<<<<

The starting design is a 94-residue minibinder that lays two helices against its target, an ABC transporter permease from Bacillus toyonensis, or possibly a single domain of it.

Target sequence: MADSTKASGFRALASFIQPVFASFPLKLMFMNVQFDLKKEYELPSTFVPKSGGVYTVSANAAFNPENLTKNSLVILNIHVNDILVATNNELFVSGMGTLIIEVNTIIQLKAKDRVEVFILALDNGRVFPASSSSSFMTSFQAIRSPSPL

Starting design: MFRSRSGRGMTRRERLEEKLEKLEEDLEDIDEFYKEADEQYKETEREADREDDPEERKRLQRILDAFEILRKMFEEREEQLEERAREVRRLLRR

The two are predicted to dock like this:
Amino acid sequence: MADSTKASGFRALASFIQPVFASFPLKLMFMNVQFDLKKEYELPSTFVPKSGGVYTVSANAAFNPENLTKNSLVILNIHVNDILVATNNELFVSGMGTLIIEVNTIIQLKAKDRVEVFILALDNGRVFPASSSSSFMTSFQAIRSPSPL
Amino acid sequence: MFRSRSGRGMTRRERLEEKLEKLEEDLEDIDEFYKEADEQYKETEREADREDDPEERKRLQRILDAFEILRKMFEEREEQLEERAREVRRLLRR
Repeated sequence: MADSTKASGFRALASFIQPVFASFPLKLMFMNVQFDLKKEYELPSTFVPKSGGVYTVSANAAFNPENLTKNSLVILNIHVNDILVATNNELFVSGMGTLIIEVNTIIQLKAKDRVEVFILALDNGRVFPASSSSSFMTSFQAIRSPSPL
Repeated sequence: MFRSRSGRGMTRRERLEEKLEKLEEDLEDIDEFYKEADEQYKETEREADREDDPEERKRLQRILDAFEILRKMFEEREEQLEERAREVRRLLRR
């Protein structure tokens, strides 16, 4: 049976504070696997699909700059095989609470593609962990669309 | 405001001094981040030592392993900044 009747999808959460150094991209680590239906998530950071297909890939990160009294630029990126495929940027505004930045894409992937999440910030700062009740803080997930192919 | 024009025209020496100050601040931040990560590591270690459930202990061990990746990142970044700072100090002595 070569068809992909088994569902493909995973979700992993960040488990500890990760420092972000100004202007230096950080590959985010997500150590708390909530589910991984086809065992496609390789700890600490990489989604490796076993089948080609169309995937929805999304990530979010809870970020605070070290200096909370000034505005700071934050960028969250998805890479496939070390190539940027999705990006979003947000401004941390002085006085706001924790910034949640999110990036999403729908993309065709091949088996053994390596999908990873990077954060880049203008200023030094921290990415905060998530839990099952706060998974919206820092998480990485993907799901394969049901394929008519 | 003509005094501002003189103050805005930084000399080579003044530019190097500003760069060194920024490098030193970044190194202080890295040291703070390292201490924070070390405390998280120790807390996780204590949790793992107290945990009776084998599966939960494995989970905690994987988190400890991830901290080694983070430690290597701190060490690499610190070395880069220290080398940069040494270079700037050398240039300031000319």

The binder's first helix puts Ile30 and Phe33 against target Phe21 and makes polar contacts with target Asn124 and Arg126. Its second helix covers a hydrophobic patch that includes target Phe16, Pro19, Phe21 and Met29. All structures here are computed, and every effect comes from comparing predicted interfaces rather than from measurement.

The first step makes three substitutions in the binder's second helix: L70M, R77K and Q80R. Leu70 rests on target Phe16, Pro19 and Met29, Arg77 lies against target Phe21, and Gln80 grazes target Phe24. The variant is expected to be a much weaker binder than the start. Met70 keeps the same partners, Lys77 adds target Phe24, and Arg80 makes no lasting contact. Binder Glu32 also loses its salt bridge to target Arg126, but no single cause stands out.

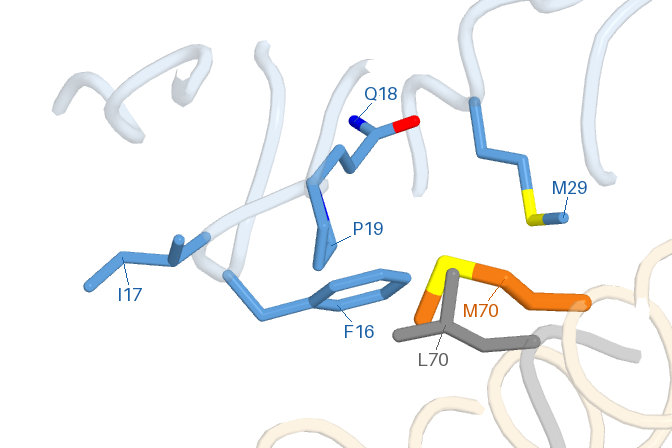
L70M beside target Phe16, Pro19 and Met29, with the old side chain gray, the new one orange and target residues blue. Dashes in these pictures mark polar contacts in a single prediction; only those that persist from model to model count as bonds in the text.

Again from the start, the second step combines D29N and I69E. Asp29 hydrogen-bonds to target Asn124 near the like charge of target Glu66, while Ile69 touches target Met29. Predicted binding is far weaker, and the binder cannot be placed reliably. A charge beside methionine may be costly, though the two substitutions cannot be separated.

>>>>

> [WHAT YOU SHOULD DO] Could you print exactly the lines from the one containing "L70M beside target" through the last line of the records above?

> [EXERCISE OUTPUT]
L70M beside target Phe16, Pro19 and Met29, with the old side chain gray, the new one orange and target residues blue. Dashes in these pictures mark polar contacts in a single prediction; only those that persist from model to model count as bonds in the text.

Again from the start, the second step combines D29N and I69E. Asp29 hydrogen-bonds to target Asn124 near the like charge of target Glu66, while Ile69 touches target Met29. Predicted binding is far weaker, and the binder cannot be placed reliably. A charge beside methionine may be costly, though the two substitutions cannot be separated.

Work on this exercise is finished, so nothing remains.